Desde o primeiro momento, o PCP denunciou a intenção dos partidos que suportam o Governo, PSD e CDS-PP, e ainda do PS, de adiar a resolução deste problema por tempo indeterminado, evitando a aprovação pela Assembleia da República de um regime de renda apoiada mais justo. Como dissemos, PSD, CDS-PP e PS optaram por insistir na penalização dos moradores das habitações sociais, trocando “o certo pelo incerto”.
Passados dois anos e três meses desde a aprovação da referida Resolução da Assembleia da República, o Governo não procedeu, nem deu mostras de querer proceder, à revisão do regime de renda apoiada. Tal alheamento por parte do Governo é inaceitável e revela uma grande insensibilidade relativamente à situação de muitos milhares de famílias, residentes em fogos de habitação social, a quem estão a ser atualizadas as rendas com base no injusto regime ainda em vigor.
A situação tem-se agravado com a aplicação do regime de renda apoiada a um número crescente de bairros sociais municipais – embora de forma diferenciada – com a aplicação aos inquilinos dos mais de 12 mil fogos da responsabilidade do Instituto da Habitação e Reabilitação Urbana.
A rápida degradação das condições de vida dos trabalhadores e do povo português, devido à redução dos salários, reformas e pensões, aos cortes nas prestações sociais e ao aumento dos preços de bens essenciais, conduzem a dificuldades acrescidas, que a par do aumento brutal das rendas, por via da aplicação do regime de renda apoiada à generalidade dos bairros sociais, gerarão situações dramáticas e de extrema pobreza em muitas famílias.
Urge, pois, que o Governo, de acordo com a Resolução da Assembleia da República n.º 152/2001, proceda à reavaliação do atual regime de renda apoiada.

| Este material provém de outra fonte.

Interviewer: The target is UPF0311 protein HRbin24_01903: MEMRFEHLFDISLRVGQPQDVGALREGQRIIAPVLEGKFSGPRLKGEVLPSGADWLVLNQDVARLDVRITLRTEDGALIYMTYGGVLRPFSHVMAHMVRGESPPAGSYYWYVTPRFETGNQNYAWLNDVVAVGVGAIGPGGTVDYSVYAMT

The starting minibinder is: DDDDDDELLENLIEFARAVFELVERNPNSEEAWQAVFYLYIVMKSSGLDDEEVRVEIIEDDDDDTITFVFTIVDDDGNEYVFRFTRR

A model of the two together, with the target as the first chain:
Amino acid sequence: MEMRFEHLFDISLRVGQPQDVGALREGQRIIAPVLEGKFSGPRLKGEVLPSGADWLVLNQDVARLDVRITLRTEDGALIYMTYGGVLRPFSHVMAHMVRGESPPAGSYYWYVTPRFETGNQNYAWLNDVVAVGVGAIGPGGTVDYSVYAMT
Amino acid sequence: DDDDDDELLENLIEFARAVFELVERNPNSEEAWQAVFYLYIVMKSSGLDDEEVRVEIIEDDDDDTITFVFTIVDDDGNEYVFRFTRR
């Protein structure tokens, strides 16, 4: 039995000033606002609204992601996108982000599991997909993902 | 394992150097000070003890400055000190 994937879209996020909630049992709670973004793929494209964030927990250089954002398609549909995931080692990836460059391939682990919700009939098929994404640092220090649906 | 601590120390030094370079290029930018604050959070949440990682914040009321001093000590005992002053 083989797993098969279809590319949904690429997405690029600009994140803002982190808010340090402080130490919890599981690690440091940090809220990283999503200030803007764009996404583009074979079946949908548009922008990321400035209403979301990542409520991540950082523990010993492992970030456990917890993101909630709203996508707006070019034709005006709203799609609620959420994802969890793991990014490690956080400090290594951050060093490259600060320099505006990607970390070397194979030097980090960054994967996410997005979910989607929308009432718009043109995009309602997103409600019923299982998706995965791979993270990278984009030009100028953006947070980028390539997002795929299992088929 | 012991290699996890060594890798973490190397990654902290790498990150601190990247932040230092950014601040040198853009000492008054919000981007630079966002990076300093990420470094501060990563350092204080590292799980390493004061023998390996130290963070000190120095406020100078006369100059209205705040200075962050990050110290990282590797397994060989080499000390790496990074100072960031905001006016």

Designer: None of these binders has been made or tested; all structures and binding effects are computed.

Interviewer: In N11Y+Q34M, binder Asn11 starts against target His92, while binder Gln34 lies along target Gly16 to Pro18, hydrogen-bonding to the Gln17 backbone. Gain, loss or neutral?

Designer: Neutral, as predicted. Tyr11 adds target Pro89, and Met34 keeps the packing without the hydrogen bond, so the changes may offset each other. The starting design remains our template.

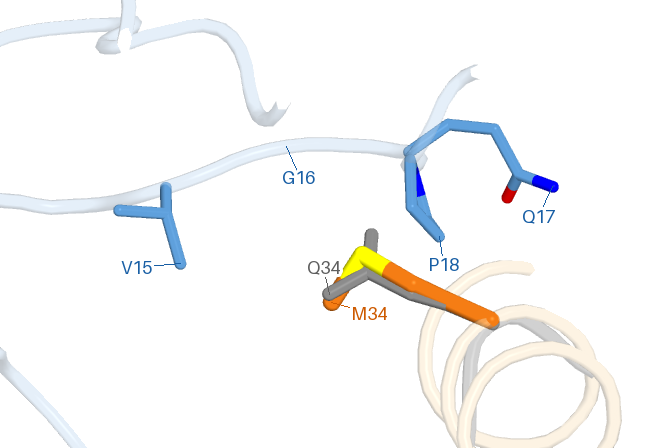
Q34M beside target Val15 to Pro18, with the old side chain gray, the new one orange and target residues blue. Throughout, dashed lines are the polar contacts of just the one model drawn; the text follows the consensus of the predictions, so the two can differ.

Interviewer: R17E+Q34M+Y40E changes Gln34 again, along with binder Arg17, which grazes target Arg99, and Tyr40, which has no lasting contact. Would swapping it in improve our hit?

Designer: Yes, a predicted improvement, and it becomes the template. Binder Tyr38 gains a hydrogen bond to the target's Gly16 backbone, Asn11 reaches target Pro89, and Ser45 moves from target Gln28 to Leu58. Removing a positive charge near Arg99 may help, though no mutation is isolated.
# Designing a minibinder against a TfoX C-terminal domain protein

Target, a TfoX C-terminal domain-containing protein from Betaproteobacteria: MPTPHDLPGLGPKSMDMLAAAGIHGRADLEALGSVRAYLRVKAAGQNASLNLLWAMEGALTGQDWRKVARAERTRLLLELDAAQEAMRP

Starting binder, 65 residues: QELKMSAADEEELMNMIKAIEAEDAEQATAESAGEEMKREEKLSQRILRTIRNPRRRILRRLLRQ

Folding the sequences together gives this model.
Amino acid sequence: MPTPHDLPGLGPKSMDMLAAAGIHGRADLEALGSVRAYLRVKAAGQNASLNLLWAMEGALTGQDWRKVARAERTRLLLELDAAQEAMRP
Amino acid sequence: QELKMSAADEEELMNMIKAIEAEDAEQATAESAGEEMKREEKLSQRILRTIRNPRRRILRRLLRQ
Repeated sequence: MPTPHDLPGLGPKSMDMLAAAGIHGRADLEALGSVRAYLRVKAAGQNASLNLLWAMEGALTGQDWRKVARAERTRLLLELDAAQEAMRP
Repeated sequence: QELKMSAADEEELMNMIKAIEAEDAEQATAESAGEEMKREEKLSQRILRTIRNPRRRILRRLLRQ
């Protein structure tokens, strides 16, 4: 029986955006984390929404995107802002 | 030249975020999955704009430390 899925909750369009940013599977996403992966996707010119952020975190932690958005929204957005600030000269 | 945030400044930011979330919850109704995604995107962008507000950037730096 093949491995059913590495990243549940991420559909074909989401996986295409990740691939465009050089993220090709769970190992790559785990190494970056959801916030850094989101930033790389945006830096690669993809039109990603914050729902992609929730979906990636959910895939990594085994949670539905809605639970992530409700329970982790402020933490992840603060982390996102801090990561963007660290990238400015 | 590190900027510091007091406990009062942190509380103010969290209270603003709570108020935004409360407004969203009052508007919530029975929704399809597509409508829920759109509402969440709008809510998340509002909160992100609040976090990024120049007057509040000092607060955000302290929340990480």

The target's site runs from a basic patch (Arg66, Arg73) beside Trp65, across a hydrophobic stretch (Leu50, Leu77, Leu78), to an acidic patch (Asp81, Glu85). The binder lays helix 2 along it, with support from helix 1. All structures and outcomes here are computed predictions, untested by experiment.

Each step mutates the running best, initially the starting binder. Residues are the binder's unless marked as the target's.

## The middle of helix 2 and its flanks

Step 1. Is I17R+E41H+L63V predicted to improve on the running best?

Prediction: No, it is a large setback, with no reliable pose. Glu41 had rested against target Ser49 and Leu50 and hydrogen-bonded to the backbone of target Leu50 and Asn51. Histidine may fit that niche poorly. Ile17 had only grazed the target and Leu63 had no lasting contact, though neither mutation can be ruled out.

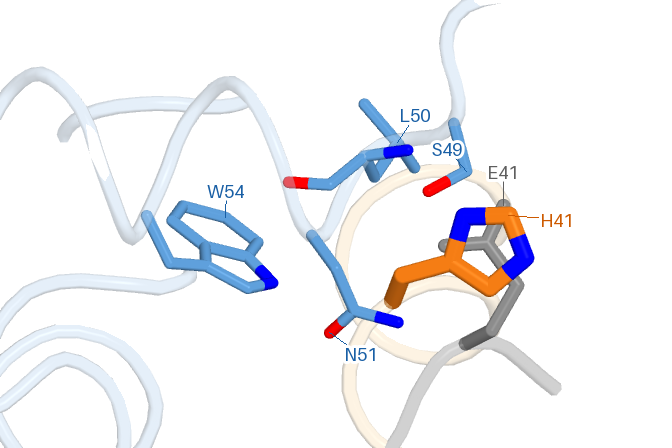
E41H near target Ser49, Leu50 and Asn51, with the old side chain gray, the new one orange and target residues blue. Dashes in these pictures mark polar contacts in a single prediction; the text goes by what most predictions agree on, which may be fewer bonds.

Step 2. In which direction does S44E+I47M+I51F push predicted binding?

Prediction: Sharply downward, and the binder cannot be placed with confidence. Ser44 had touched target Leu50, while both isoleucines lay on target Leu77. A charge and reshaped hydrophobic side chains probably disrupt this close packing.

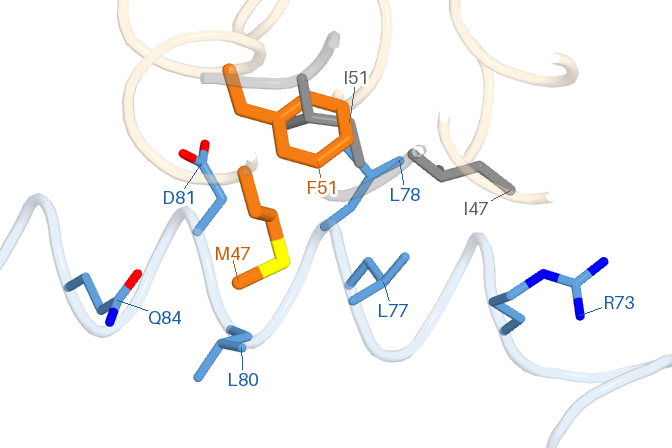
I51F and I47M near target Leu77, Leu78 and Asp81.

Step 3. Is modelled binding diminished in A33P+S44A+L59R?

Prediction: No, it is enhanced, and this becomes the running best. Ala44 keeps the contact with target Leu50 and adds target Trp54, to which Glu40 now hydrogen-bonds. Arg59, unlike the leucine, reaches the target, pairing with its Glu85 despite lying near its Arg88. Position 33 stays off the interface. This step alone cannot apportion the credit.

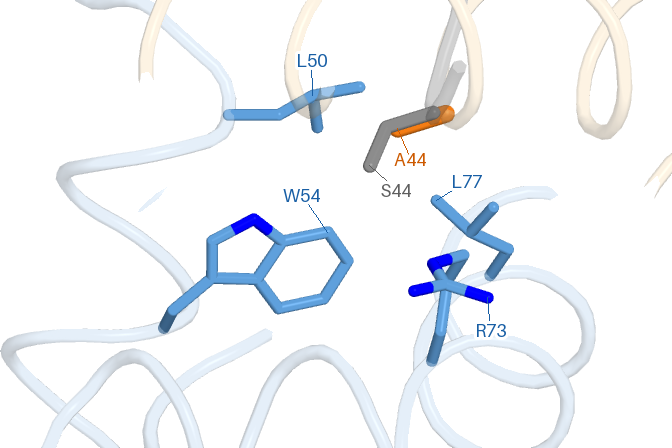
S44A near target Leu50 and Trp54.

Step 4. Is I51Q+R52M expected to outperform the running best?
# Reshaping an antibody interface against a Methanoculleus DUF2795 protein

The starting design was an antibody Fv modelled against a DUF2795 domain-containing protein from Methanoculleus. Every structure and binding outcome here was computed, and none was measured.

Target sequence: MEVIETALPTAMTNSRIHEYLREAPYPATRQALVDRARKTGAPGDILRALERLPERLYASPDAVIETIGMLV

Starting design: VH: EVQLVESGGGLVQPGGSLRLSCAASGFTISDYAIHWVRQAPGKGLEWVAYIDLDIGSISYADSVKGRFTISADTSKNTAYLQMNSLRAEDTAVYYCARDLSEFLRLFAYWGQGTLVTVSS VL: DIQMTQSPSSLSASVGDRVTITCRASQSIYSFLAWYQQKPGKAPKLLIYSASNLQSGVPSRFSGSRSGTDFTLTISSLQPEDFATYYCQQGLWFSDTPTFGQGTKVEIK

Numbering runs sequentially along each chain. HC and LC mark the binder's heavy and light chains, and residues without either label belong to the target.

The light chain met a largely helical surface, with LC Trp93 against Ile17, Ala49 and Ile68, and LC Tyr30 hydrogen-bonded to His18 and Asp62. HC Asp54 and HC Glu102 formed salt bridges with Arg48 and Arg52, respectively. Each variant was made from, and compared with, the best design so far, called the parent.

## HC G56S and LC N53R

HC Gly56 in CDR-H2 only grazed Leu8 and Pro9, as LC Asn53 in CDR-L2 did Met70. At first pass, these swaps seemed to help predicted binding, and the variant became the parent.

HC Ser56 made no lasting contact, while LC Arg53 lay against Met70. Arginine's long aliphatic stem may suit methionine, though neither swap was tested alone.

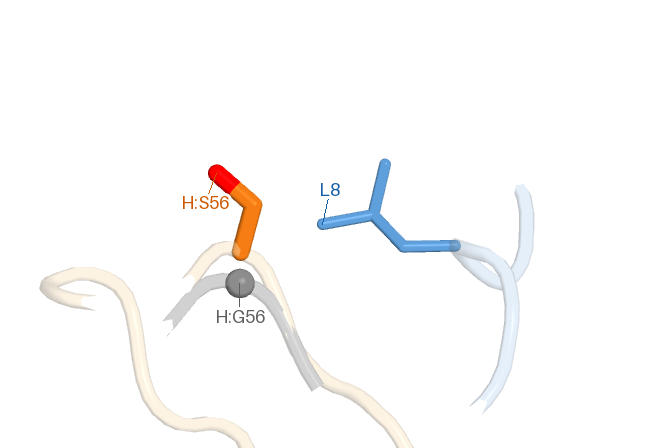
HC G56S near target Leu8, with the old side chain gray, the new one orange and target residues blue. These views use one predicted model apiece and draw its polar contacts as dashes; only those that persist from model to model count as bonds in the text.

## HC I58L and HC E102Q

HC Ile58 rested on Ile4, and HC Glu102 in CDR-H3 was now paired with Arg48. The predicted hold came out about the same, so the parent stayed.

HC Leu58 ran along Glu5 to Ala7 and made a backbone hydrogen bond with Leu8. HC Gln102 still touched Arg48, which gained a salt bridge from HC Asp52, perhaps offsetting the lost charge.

Enquanto tal não ocorrer, os aumentos das rendas das habitações sociais devem ser suspensos, por forma a impedir uma degradação ainda maior das condições de vida da população mais afetada pela situação económica e social do País. Sem prejuízo do cumprimento dessa Resolução da Assembleia e de uma eventual avaliação e revisão do regime por parte do Governo, o PCP continuará a insistir no conjunto das alterações que entende como necessárias. Todavia, a emergência social e os problemas com que se confrontam os portugueses não podem deixar de merecer uma iniciativa que solucione no imediato, ou que, pelo menos, contribua para melhorar a circunstância de um vasto conjunto de famílias que sofre, a juntar aos problemas do desemprego ou dos baixos salários ou pensões, o custos de rendas com valores muito acima do que o que na realidade lhe deve ser exigido.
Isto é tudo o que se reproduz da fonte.